→ **Exercise goal**
Give the records again exactly. Pictures do not belong in the copy.
:: Data supplied ::
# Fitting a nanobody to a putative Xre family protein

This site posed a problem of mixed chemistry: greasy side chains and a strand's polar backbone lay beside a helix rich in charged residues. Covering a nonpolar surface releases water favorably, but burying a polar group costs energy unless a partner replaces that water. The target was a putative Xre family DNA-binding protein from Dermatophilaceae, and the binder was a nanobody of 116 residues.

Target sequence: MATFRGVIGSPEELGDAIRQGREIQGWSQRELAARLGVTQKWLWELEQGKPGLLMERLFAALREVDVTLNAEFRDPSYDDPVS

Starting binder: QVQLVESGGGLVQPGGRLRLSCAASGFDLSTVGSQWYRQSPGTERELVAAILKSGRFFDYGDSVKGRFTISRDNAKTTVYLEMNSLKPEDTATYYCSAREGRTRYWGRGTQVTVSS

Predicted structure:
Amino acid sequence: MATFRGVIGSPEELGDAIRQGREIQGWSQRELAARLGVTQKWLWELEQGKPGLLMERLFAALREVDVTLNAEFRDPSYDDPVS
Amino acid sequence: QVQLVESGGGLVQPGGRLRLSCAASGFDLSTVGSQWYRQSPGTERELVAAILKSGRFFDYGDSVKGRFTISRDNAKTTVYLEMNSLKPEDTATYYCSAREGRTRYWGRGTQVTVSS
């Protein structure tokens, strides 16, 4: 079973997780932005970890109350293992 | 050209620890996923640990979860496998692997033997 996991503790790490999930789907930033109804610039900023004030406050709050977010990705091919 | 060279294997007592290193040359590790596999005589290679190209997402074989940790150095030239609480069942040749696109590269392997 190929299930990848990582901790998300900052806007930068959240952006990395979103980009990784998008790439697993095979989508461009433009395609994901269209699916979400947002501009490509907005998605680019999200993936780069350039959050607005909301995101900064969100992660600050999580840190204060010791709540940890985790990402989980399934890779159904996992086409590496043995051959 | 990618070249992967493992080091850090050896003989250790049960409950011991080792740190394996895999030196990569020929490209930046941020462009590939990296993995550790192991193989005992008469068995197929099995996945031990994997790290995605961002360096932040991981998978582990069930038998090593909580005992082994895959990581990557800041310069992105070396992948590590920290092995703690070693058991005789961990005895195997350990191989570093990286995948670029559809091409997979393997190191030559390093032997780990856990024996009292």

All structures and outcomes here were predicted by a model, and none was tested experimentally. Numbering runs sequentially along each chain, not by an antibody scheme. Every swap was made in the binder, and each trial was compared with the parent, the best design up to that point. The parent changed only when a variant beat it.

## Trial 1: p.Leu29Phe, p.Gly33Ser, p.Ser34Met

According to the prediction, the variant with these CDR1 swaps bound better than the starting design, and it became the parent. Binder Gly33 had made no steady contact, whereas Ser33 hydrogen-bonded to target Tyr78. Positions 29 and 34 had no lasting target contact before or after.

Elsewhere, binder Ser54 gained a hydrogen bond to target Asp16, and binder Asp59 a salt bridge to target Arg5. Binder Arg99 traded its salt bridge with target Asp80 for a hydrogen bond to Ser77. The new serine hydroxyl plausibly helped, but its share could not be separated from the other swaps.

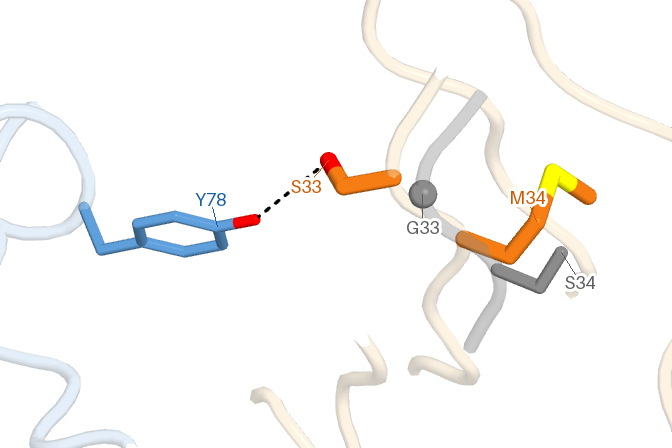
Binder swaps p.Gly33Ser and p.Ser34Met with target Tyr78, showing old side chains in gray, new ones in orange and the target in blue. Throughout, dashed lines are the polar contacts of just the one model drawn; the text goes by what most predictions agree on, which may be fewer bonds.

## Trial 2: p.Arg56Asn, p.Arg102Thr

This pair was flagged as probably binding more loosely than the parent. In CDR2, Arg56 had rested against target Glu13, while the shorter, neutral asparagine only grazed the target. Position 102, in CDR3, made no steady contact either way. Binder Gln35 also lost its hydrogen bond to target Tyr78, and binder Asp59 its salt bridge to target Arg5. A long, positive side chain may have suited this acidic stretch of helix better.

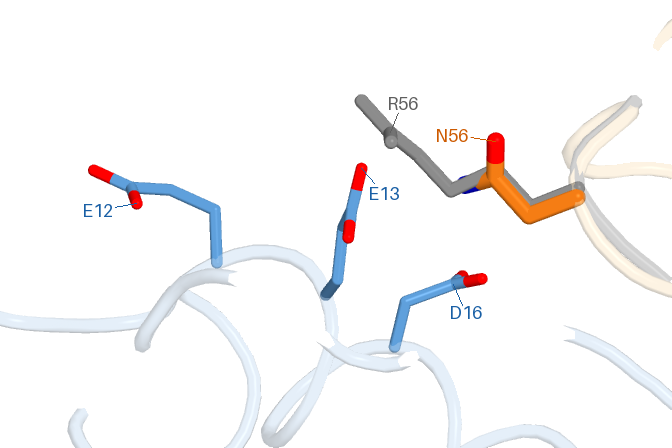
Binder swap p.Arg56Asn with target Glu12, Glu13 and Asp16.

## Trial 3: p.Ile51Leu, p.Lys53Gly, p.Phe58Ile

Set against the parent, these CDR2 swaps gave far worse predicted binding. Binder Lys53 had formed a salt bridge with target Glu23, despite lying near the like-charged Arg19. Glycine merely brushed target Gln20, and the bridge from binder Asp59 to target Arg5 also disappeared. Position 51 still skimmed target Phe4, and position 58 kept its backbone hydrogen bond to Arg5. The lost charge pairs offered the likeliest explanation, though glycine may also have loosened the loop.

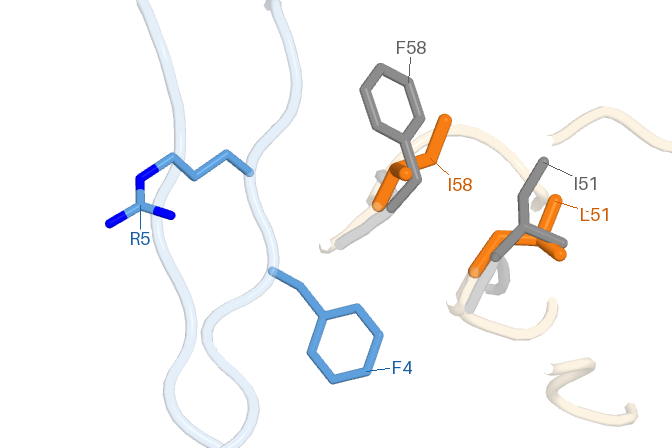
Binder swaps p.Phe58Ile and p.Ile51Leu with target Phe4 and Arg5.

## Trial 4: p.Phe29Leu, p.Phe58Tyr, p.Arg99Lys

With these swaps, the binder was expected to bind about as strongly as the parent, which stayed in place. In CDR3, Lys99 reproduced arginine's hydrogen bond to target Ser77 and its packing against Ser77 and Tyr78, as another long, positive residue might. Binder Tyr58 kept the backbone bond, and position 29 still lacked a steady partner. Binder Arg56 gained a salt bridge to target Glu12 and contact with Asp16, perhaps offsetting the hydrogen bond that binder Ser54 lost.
:::
→ **Task result**
# Fitting a nanobody to a putative Xre family protein

This site posed a problem of mixed chemistry: greasy side chains and a strand's polar backbone lay beside a helix rich in charged residues. Covering a nonpolar surface releases water favorably, but burying a polar group costs energy unless a partner replaces that water. The target was a putative Xre family DNA-binding protein from Dermatophilaceae, and the binder was a nanobody of 116 residues.

Target sequence: MATFRGVIGSPEELGDAIRQGREIQGWSQRELAARLGVTQKWLWELEQGKPGLLMERLFAALREVDVTLNAEFRDPSYDDPVS

Starting binder: QVQLVESGGGLVQPGGRLRLSCAASGFDLSTVGSQWYRQSPGTERELVAAILKSGRFFDYGDSVKGRFTISRDNAKTTVYLEMNSLKPEDTATYYCSAREGRTRYWGRGTQVTVSS

Predicted structure:
Amino acid sequence: MATFRGVIGSPEELGDAIRQGREIQGWSQRELAARLGVTQKWLWELEQGKPGLLMERLFAALREVDVTLNAEFRDPSYDDPVS
Amino acid sequence: QVQLVESGGGLVQPGGRLRLSCAASGFDLSTVGSQWYRQSPGTERELVAAILKSGRFFDYGDSVKGRFTISRDNAKTTVYLEMNSLKPEDTATYYCSAREGRTRYWGRGTQVTVSS
């Protein structure tokens, strides 16, 4: 079973997780932005970890109350293992 | 050209620890996923640990979860496998692997033997 996991503790790490999930789907930033109804610039900023004030406050709050977010990705091919 | 060279294997007592290193040359590790596999005589290679190209997402074989940790150095030239609480069942040749696109590269392997 190929299930990848990582901790998300900052806007930068959240952006990395979103980009990784998008790439697993095979989508461009433009395609994901269209699916979400947002501009490509907005998605680019999200993936780069350039959050607005909301995101900064969100992660600050999580840190204060010791709540940890985790990402989980399934890779159904996992086409590496043995051959 | 990618070249992967493992080091850090050896003989250790049960409950011991080792740190394996895999030196990569020929490209930046941020462009590939990296993995550790192991193989005992008469068995197929099995996945031990994997790290995605961002360096932040991981998978582990069930038998090593909580005992082994895959990581990557800041310069992105070396992948590590920290092995703690070693058991005789961990005895195997350990191989570093990286995948670029559809091409997979393997190191030559390093032997780990856990024996009292």

All structures and outcomes here were predicted by a model, and none was tested experimentally. Numbering runs sequentially along each chain, not by an antibody scheme. Every swap was made in the binder, and each trial was compared with the parent, the best design up to that point. The parent changed only when a variant beat it.

## Trial 1: p.Leu29Phe, p.Gly33Ser, p.Ser34Met

According to the prediction, the variant with these CDR1 swaps bound better than the starting design, and it became the parent. Binder Gly33 had made no steady contact, whereas Ser33 hydrogen-bonded to target Tyr78. Positions 29 and 34 had no lasting target contact before or after.

Elsewhere, binder Ser54 gained a hydrogen bond to target Asp16, and binder Asp59 a salt bridge to target Arg5. Binder Arg99 traded its salt bridge with target Asp80 for a hydrogen bond to Ser77. The new serine hydroxyl plausibly helped, but its share could not be separated from the other swaps.

Binder swaps p.Gly33Ser and p.Ser34Met with target Tyr78, showing old side chains in gray, new ones in orange and the target in blue. Throughout, dashed lines are the polar contacts of just the one model drawn; the text goes by what most predictions agree on, which may be fewer bonds.

## Trial 2: p.Arg56Asn, p.Arg102Thr

This pair was flagged as probably binding more loosely than the parent. In CDR2, Arg56 had rested against target Glu13, while the shorter, neutral asparagine only grazed the target. Position 102, in CDR3, made no steady contact either way. Binder Gln35 also lost its hydrogen bond to target Tyr78, and binder Asp59 its salt bridge to target Arg5. A long, positive side chain may have suited this acidic stretch of helix better.

Binder swap p.Arg56Asn with target Glu12, Glu13 and Asp16.

## Trial 3: p.Ile51Leu, p.Lys53Gly, p.Phe58Ile

Set against the parent, these CDR2 swaps gave far worse predicted binding. Binder Lys53 had formed a salt bridge with target Glu23, despite lying near the like-charged Arg19. Glycine merely brushed target Gln20, and the bridge from binder Asp59 to target Arg5 also disappeared. Position 51 still skimmed target Phe4, and position 58 kept its backbone hydrogen bond to Arg5. The lost charge pairs offered the likeliest explanation, though glycine may also have loosened the loop.

Binder swaps p.Phe58Ile and p.Ile51Leu with target Phe4 and Arg5.

## Trial 4: p.Phe29Leu, p.Phe58Tyr, p.Arg99Lys

With these swaps, the binder was expected to bind about as strongly as the parent, which stayed in place. In CDR3, Lys99 reproduced arginine's hydrogen bond to target Ser77 and its packing against Ser77 and Tyr78, as another long, positive residue might. Binder Tyr58 kept the backbone bond, and position 29 still lacked a steady partner. Binder Arg56 gained a salt bridge to target Glu12 and contact with Asp16, perhaps offsetting the hydrogen bond that binder Ser54 lost.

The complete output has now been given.